Due to their vulnerability, children with disabilities face high risk of being victims of physical, emotional and sexual abuse.

Figures from the Ministry of Labour, Invalid and Social Affairs in 2016 showed that more than 1,210 cases of sexual abuse children were reported, and 84 per cent of the victims were girls.

In the first eight months of last year, 716 cases were reported, and up to 92 per cent of the victims were girls.

On average, three cases of child sexual abuse were reported each day.

According to the World Health Organisation, children with disabilities faced three times higher rates of being abused than their peers.

Trang said these children needed to be equipped with knowledge to recognise and address child sexual abuse.

Trang said sign language was the only method for hearing-impaired children to communicate. Thus, the team needed support from teachers for lessons as they were close to their students and knew the best way to make them understand about the lessons. The team has organised training courses for teachers improve the knowledge and skills of organizing class activities with the training from experts.

Linh Thi Son, teacher at Nhan Chinh Primary School for hearing-impaired children said that it would be very difficult for students to study child sexual abuse by themselves due to a shortage of learning resources.

The training module and the animation stories, with the support of short and simple words and sign language, made the 180 minute-long lesson easier and more interesting.

“They (students) get the concept much easier as the teaching methods have been modified to fit the learning style of the hearing-impaired children. They can tell the risks and know how to protect themselves from danger. That’s the most important thing,” she said.

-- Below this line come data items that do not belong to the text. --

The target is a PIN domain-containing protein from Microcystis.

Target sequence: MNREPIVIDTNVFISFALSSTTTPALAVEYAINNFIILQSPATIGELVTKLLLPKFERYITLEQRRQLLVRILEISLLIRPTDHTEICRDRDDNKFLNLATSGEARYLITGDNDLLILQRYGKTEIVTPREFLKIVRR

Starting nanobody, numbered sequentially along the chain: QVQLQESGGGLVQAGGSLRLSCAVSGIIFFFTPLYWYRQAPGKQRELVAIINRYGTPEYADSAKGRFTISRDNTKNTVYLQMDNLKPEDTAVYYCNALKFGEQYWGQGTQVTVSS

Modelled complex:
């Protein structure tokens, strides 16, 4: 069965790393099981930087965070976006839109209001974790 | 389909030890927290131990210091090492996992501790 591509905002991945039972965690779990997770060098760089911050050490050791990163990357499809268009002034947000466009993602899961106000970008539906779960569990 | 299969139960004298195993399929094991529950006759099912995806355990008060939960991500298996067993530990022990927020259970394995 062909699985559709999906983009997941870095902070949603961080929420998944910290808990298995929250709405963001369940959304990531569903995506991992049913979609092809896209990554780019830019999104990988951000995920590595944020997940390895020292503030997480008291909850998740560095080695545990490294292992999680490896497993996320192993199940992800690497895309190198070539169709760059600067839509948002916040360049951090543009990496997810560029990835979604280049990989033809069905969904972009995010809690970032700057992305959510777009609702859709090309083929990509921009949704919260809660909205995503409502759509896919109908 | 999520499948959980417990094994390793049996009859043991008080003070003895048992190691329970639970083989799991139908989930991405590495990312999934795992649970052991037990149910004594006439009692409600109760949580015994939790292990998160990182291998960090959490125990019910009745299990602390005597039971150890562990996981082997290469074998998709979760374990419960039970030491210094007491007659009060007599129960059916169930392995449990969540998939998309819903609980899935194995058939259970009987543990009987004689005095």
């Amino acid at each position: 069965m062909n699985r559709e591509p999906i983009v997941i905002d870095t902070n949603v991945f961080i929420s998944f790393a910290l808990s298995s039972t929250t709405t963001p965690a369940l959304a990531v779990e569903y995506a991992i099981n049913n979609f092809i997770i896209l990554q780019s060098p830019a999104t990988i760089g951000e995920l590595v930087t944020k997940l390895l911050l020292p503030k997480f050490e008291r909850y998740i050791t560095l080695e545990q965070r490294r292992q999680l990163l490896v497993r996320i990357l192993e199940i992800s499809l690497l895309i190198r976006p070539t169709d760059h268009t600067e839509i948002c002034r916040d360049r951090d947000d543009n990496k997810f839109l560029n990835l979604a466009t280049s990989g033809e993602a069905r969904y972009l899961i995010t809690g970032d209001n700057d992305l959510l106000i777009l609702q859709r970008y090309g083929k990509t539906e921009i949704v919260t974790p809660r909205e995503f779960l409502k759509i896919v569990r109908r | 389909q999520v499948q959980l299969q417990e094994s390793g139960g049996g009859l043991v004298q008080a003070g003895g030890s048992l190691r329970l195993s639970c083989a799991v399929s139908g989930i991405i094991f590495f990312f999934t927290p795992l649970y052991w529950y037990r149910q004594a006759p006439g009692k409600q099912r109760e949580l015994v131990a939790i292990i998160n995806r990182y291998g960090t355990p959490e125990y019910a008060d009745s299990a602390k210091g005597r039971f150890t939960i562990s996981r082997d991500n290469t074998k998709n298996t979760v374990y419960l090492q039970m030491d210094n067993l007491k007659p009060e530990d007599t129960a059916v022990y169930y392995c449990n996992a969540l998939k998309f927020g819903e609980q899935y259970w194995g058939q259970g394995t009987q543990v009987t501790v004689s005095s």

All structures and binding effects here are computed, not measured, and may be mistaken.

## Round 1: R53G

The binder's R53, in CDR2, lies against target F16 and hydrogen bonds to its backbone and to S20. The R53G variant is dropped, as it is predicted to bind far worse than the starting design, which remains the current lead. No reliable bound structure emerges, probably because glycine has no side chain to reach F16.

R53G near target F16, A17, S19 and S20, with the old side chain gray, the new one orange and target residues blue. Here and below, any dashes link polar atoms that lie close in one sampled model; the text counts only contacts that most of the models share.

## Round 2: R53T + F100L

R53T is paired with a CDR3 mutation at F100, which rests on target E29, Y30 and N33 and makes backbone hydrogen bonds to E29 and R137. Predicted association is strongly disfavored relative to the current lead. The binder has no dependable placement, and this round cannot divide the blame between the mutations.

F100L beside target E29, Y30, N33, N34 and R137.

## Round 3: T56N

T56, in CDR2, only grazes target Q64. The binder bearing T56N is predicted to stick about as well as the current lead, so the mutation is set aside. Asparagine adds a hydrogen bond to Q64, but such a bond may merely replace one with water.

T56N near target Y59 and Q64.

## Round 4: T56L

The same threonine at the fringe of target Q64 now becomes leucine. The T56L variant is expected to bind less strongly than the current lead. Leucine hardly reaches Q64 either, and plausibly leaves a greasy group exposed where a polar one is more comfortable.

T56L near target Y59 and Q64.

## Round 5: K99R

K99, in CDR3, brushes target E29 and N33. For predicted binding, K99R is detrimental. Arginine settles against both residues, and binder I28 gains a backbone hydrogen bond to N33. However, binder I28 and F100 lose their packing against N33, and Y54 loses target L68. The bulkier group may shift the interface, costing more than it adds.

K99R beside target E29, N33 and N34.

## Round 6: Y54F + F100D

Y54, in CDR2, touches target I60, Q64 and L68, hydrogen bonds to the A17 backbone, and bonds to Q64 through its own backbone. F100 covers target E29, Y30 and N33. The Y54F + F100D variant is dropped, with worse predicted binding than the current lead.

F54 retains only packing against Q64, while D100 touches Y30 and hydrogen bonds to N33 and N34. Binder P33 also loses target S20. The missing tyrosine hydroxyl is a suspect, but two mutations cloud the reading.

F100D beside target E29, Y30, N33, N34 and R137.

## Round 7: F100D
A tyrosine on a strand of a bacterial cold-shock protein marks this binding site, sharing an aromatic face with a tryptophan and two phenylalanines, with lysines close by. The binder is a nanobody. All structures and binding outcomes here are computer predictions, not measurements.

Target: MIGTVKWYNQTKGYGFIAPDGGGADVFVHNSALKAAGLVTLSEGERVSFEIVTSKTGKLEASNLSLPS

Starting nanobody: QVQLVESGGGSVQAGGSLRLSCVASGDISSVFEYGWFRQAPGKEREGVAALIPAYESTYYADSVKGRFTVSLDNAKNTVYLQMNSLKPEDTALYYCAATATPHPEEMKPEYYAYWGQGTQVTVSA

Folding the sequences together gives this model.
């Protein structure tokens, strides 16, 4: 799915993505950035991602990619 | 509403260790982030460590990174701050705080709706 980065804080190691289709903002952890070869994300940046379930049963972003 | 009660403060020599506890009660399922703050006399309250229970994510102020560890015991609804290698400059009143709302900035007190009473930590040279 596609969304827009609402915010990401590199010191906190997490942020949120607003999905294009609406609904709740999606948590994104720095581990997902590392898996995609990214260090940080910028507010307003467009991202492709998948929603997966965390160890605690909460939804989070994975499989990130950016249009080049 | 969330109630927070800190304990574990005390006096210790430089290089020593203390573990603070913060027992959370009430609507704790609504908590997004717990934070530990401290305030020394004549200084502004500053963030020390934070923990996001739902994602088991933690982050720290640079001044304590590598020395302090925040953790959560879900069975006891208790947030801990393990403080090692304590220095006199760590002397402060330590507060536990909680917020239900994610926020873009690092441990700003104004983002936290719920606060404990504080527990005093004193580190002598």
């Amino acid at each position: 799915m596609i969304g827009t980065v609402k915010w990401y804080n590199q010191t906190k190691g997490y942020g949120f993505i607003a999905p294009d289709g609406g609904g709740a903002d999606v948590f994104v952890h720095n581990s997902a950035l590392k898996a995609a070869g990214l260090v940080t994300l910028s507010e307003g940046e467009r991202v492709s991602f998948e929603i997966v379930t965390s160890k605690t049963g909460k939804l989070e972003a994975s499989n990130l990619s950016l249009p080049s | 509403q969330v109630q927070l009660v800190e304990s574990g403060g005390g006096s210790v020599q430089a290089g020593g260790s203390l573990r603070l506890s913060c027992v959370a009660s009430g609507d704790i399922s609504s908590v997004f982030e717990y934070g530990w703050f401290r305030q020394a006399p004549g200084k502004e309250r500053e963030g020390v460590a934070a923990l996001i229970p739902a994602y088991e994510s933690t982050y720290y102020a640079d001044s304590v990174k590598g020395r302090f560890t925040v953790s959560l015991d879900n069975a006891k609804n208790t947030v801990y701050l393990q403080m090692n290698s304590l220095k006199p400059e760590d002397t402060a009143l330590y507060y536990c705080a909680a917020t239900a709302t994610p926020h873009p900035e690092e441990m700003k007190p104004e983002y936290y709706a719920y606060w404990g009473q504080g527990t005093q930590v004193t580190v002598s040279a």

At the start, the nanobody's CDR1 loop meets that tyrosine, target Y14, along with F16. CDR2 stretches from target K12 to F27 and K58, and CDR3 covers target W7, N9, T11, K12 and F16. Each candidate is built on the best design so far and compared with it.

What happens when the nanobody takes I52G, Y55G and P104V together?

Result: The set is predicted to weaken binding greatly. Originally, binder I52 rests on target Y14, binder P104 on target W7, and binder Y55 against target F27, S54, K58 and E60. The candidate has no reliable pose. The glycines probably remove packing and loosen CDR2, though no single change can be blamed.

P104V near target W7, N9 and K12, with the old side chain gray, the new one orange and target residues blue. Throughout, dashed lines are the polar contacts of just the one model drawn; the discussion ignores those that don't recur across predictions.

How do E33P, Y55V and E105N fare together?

Son cited the rule of ‘No’, ‘Go’ and ‘Tell’ as an example. The rule was easy to remember for her students.

Trang, the project co-ordinator, said that they wanted their project to contribute to the development of the community in a stable way.

She said the language barrier was the biggest problem between deaf people and others. Most parents even did not know how to communicate with sign language.

As a result, the project designed classes for parents to improve their knowledge to protect, better take care and together with schools to educate their kids.

Trang said that the team planned to bring more classes to children with disabilities in the future. In July, the team will talk about child sexual abuse to blind children at Nguyen Dinh Chieu Secondary School in Hanoi.

This means more students will be taught how to protect themselves.